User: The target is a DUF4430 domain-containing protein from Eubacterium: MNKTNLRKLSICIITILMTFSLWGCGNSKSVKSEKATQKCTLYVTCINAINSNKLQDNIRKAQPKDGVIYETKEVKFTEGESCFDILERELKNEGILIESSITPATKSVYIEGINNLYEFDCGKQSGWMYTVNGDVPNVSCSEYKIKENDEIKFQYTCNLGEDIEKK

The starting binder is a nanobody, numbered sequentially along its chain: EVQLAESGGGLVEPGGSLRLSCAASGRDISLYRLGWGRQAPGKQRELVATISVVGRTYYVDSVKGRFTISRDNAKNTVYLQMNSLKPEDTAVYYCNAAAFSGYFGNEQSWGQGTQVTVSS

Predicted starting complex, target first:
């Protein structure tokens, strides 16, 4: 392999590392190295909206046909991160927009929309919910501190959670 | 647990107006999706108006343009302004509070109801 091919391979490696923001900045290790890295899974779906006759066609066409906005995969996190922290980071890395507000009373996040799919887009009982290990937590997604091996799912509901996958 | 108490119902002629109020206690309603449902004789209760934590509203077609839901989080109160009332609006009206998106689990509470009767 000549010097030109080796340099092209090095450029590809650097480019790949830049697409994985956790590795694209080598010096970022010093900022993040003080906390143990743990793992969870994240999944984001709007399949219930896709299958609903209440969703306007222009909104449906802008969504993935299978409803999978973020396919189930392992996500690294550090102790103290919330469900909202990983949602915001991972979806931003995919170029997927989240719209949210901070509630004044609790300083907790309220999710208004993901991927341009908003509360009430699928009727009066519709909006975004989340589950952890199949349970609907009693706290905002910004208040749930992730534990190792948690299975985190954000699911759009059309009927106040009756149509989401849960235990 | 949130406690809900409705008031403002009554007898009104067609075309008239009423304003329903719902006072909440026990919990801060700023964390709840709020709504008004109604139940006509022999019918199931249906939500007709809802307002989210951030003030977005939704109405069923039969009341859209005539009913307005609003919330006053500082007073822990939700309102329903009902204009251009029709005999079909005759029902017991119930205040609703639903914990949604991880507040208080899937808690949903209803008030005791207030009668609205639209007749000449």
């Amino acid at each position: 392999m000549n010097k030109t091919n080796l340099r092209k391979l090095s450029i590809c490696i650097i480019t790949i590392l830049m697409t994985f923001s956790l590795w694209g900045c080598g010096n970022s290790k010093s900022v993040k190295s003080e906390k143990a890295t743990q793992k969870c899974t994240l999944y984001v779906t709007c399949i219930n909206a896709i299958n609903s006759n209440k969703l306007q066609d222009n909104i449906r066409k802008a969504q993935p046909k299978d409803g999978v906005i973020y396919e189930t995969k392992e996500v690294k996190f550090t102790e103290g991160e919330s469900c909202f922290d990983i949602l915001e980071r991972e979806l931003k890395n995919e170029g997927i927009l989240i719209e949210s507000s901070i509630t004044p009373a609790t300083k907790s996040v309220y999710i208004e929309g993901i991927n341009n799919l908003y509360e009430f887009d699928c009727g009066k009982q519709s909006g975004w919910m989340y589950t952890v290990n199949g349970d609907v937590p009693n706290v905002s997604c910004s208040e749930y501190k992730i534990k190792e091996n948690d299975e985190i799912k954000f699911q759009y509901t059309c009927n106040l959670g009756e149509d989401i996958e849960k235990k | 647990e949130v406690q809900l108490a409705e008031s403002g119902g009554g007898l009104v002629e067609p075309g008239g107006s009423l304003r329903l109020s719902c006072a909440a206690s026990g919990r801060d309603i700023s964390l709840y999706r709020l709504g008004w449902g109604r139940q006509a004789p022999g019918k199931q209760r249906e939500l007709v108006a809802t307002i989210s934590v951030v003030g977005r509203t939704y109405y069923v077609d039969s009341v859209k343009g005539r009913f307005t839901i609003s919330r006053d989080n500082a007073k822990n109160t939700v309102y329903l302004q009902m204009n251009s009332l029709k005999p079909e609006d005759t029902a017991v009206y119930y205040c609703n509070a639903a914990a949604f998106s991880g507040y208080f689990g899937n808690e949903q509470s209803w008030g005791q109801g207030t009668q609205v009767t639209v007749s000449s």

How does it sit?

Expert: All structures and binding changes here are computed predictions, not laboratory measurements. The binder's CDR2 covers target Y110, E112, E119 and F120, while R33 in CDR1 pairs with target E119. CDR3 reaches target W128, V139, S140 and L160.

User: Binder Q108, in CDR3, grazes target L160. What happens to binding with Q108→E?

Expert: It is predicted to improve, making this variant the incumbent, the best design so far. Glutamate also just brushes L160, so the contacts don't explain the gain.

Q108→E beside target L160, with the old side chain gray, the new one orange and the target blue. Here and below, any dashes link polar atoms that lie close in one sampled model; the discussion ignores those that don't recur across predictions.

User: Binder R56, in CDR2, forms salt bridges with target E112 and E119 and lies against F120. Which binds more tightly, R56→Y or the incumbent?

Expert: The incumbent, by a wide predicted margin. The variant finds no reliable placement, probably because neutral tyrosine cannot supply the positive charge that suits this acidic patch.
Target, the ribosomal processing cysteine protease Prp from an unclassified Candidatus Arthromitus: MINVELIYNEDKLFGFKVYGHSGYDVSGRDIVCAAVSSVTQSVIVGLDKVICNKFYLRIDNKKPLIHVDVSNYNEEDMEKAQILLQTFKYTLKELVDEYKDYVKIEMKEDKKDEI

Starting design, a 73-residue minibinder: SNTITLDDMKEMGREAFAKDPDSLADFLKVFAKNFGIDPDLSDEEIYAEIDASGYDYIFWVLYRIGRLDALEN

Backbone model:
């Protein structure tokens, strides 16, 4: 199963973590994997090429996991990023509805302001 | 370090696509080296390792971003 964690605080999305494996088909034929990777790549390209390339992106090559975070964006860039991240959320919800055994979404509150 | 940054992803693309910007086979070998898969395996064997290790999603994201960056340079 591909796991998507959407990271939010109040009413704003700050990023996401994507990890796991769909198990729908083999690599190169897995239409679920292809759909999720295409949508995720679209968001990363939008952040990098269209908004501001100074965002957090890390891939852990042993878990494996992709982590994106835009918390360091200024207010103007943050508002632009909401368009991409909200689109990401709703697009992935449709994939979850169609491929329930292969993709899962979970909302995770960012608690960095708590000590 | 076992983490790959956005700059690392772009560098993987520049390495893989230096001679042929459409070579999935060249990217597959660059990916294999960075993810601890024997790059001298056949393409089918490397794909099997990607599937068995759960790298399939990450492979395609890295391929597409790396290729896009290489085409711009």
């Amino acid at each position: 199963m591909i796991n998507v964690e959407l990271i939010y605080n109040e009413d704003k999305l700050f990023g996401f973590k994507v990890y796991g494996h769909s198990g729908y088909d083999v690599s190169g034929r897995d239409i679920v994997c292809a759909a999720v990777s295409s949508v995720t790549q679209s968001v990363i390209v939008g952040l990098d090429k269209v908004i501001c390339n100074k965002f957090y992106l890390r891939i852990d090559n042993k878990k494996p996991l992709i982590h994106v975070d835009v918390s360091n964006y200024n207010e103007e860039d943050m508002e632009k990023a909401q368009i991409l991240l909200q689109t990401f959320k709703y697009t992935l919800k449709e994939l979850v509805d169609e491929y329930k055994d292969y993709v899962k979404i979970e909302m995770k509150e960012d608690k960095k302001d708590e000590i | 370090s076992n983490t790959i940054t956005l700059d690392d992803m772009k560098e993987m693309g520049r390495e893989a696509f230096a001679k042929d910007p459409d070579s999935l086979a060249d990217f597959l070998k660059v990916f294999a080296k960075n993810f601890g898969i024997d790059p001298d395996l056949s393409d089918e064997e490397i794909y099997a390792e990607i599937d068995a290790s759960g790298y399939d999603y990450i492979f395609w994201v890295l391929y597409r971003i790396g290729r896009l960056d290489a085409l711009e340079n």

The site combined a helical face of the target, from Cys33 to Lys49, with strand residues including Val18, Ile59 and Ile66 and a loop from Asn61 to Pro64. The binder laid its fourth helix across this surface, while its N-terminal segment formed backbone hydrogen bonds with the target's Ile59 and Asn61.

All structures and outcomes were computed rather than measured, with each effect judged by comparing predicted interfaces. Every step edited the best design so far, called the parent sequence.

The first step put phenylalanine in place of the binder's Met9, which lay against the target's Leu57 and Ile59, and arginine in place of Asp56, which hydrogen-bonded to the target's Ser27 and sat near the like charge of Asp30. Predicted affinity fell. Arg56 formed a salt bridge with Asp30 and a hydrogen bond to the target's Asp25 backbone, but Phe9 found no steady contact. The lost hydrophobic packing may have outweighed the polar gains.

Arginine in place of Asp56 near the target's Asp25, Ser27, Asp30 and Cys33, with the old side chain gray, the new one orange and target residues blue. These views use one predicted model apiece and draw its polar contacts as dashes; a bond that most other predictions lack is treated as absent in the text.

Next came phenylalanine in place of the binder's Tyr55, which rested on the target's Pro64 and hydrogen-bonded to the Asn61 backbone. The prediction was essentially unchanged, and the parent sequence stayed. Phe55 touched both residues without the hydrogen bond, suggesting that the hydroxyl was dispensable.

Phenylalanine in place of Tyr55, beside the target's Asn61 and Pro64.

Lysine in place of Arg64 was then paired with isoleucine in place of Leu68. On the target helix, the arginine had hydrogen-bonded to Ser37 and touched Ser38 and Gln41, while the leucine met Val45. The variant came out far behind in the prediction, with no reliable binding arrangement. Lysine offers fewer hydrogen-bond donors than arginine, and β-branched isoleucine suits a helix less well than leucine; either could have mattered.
____
• WORK REQUIRED: Copy out only the lines above from the one with "Q108→E beside target" to the one with "16, 4: 199963973590994997090429996991990023509805302001", inclusive, exactly as they stand.

• RESPONSE FOR THIS EXERCISE:
Q108→E beside target L160, with the old side chain gray, the new one orange and the target blue. Here and below, any dashes link polar atoms that lie close in one sampled model; the discussion ignores those that don't recur across predictions.

User: Binder R56, in CDR2, forms salt bridges with target E112 and E119 and lies against F120. Which binds more tightly, R56→Y or the incumbent?

Expert: The incumbent, by a wide predicted margin. The variant finds no reliable placement, probably because neutral tyrosine cannot supply the positive charge that suits this acidic patch.
Target, the ribosomal processing cysteine protease Prp from an unclassified Candidatus Arthromitus: MINVELIYNEDKLFGFKVYGHSGYDVSGRDIVCAAVSSVTQSVIVGLDKVICNKFYLRIDNKKPLIHVDVSNYNEEDMEKAQILLQTFKYTLKELVDEYKDYVKIEMKEDKKDEI

Starting design, a 73-residue minibinder: SNTITLDDMKEMGREAFAKDPDSLADFLKVFAKNFGIDPDLSDEEIYAEIDASGYDYIFWVLYRIGRLDALEN

Backbone model:
């Protein structure tokens, strides 16, 4: 199963973590994997090429996991990023509805302001 | 370090696509080296390792971003 964690605080999305494996088909034929990777790549390209390339992106090559975070964006860039991240959320919800055994979404509150 | 940054992803693309910007086979070998898969395996064997290790999603994201960056340079 591909796991998507959407990271939010109040009413704003700050990023996401994507990890796991769909198990729908083999690599190169897995239409679920292809759909999720295409949508995720679209968001990363939008952040990098269209908004501001100074965002957090890390891939852990042993878990494996992709982590994106835009918390360091200024207010103007943050508002632009909401368009991409909200689109990401709703697009992935449709994939979850169609491929329930292969993709899962979970909302995770960012608690960095708590000590 | 076992983490790959956005700059690392772009560098993987520049390495893989230096001679042929459409070579999935060249990217597959660059990916294999960075993810601890024997790059001298056949393409089918490397794909099997990607599937068995759960790298399939990450492979395609890295391929597409790396290729896009290489085409711009």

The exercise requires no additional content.